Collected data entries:
┌──

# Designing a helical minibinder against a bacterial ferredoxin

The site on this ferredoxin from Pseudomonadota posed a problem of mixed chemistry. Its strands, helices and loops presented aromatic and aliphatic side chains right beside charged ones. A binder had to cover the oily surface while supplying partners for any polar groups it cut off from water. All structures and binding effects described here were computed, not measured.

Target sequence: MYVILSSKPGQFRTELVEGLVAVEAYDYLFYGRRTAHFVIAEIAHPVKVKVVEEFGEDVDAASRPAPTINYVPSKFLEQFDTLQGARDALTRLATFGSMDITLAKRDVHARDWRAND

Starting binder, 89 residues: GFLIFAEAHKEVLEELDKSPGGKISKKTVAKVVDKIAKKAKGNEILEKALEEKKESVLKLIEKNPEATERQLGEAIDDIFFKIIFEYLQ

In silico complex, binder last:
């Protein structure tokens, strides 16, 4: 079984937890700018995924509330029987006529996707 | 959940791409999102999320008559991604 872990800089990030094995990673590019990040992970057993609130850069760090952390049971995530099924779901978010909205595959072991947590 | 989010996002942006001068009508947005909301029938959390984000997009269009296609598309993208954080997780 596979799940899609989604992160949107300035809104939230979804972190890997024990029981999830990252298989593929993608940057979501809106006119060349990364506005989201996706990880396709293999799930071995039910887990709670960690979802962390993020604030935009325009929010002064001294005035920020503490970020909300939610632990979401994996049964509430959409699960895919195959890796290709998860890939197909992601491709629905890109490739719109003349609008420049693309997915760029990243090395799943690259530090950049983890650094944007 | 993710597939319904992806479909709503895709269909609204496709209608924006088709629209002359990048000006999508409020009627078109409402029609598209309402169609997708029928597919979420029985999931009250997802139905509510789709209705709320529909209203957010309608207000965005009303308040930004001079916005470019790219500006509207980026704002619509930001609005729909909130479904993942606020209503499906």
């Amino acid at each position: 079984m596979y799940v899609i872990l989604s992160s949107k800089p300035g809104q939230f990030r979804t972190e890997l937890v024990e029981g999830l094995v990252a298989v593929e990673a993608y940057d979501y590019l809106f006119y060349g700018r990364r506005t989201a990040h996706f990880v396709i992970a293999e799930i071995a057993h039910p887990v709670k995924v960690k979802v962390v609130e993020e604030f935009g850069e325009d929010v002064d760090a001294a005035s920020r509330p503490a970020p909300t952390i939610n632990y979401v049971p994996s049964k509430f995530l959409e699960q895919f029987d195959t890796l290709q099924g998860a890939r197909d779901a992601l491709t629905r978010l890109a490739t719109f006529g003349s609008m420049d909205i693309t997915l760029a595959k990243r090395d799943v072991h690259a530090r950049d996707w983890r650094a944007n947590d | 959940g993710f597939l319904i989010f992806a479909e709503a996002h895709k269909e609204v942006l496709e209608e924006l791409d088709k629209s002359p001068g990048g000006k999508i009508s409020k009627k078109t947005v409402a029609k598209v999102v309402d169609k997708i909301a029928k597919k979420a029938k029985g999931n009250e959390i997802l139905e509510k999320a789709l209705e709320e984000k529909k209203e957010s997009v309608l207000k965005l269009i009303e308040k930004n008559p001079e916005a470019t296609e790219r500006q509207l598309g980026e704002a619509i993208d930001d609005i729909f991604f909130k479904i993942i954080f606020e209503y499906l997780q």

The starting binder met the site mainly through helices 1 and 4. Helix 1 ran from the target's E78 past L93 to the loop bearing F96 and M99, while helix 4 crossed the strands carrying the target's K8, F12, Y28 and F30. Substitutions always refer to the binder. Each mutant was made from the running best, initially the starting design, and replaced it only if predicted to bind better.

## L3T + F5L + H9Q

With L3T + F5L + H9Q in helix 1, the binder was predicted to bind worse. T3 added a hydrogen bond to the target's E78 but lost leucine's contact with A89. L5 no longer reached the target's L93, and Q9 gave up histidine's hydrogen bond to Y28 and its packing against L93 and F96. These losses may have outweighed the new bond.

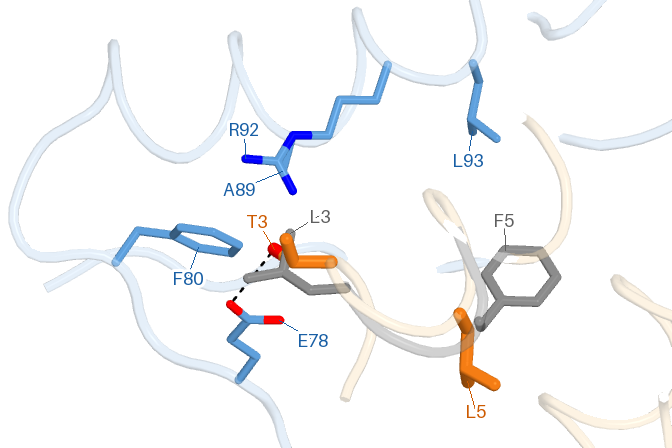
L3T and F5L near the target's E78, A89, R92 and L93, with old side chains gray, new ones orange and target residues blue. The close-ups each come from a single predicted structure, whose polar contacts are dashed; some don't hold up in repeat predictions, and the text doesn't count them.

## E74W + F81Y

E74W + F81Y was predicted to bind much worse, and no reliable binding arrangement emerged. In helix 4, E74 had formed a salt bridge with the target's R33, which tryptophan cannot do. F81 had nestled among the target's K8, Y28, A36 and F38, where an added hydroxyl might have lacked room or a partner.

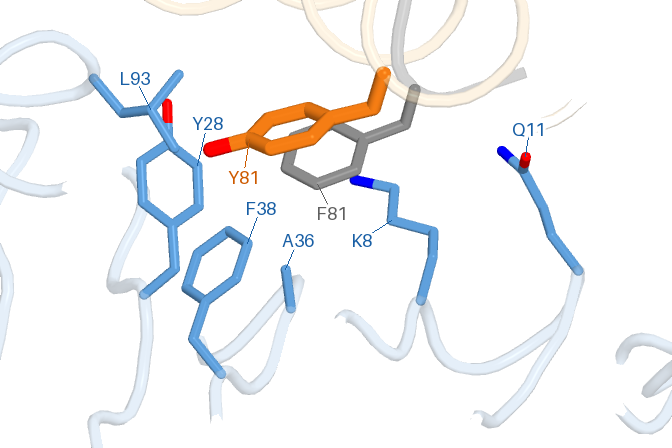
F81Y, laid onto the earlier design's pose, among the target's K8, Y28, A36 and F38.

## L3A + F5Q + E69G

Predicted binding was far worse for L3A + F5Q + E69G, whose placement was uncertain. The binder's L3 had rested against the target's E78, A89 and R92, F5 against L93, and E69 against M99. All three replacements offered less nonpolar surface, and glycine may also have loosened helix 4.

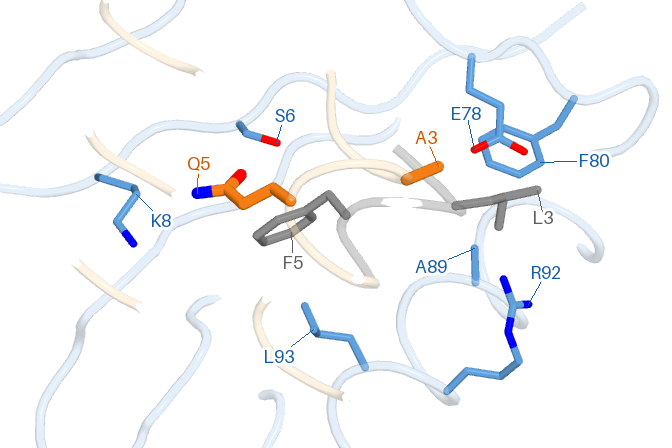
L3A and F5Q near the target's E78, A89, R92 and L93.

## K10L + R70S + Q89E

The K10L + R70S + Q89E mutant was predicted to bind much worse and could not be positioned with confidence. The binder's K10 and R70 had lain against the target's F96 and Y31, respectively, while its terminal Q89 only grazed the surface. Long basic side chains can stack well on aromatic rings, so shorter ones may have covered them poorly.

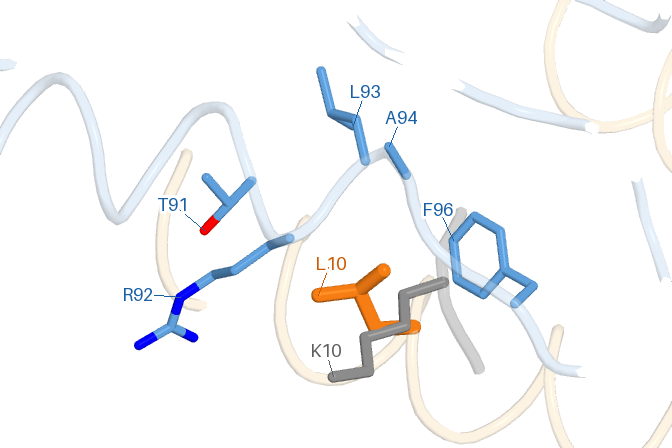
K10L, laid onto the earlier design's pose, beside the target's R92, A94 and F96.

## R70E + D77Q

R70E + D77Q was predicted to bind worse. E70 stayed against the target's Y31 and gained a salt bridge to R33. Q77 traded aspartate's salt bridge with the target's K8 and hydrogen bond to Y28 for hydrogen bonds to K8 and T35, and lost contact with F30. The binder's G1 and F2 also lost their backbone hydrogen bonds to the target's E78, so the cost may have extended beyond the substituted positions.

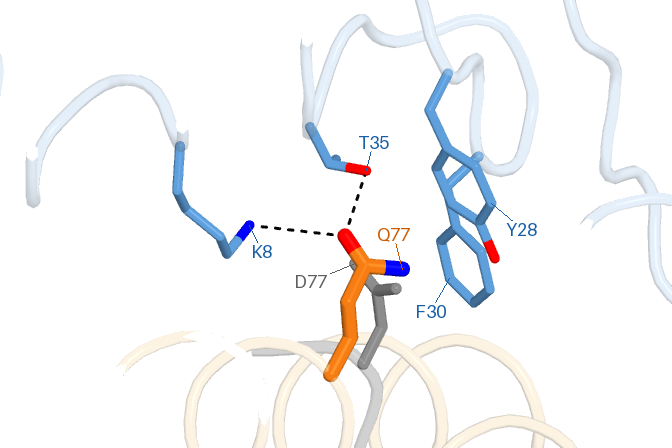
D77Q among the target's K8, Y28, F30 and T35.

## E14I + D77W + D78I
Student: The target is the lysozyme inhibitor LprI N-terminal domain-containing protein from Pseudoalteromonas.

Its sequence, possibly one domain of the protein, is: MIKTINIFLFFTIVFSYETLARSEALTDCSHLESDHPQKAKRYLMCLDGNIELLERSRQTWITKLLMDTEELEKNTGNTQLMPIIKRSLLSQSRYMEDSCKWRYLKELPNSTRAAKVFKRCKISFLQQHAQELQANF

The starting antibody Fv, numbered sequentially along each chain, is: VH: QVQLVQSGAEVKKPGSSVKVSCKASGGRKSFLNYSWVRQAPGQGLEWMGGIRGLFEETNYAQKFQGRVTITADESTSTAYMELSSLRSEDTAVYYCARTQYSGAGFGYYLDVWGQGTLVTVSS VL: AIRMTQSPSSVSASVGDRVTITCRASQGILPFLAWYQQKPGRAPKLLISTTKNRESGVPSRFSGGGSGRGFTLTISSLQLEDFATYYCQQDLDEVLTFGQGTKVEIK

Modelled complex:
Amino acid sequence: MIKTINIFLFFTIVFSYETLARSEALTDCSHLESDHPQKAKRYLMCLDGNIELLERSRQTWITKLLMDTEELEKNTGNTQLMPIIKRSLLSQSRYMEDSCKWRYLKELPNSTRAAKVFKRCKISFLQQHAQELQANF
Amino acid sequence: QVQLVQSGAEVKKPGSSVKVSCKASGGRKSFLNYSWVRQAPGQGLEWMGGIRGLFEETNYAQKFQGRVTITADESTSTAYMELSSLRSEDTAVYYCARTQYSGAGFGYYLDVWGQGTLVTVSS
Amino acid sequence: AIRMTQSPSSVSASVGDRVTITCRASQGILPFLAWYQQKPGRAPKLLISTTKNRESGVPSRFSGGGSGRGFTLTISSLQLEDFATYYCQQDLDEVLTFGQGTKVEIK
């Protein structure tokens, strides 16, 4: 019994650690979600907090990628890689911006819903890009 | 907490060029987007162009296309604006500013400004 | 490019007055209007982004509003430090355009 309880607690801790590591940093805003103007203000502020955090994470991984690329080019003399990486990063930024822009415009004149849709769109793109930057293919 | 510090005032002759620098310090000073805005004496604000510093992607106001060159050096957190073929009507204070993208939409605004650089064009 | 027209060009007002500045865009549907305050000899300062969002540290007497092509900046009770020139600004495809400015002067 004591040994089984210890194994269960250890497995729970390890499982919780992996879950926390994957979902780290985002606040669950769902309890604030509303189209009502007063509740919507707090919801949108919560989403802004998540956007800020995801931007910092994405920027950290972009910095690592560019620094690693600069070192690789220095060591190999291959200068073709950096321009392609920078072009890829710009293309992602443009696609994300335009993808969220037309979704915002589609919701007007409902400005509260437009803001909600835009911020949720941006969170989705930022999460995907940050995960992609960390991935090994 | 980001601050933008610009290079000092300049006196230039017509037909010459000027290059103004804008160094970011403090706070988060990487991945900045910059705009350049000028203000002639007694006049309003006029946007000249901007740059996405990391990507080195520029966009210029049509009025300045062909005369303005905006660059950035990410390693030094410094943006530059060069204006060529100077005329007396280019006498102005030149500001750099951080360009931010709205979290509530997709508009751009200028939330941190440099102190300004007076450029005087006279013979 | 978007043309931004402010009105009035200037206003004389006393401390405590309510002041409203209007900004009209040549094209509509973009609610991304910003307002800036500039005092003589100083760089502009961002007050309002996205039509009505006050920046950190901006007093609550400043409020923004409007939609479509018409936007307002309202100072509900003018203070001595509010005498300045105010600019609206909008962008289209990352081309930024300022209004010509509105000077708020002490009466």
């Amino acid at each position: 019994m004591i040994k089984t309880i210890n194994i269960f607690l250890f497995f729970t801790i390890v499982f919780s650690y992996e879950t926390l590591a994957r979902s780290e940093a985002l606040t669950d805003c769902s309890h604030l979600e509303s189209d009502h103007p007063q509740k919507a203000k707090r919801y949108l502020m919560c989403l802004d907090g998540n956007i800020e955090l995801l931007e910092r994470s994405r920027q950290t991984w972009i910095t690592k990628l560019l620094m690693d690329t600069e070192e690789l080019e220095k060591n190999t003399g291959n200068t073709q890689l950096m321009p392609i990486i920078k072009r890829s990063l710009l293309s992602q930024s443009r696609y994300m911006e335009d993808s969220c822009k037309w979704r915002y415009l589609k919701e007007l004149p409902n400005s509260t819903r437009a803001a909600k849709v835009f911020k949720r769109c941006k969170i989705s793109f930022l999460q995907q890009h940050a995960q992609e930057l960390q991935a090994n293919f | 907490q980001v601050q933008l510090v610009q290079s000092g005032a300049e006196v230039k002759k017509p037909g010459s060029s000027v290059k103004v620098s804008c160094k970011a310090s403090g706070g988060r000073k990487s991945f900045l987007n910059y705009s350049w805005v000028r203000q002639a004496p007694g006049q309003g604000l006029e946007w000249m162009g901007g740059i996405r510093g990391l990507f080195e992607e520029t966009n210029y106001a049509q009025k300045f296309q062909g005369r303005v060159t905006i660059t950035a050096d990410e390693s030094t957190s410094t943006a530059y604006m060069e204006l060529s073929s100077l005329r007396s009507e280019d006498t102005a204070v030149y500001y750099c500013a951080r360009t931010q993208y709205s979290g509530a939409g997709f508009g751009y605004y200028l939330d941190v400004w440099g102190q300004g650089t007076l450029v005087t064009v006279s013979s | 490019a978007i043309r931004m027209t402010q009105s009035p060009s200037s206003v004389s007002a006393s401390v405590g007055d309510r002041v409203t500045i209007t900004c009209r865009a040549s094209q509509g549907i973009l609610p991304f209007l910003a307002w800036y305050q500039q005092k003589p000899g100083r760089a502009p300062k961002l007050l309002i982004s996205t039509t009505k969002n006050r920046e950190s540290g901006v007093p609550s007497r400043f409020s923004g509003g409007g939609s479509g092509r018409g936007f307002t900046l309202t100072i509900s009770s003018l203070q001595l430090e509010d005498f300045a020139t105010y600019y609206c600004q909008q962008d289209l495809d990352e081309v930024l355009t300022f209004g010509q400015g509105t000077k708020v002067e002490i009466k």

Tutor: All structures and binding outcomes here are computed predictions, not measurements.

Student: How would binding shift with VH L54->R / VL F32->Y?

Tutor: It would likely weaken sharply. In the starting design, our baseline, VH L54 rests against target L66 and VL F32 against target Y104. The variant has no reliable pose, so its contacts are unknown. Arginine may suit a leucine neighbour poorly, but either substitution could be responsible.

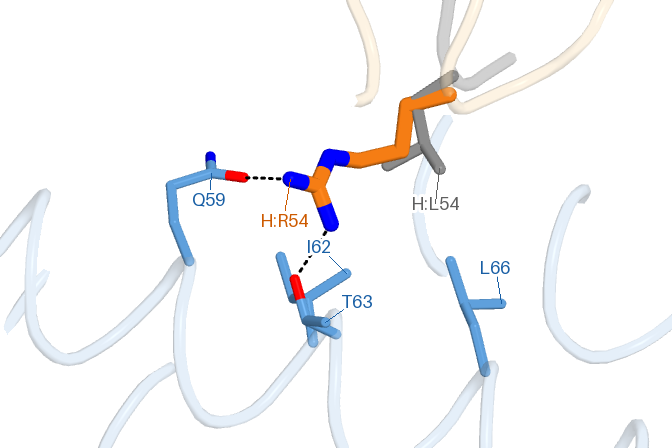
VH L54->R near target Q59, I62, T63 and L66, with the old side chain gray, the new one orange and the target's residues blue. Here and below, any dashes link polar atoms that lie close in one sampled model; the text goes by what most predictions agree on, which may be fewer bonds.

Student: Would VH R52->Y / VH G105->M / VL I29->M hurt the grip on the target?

└──

A bare number is expected: how many lines above contain the word "onto"?

Reply -
2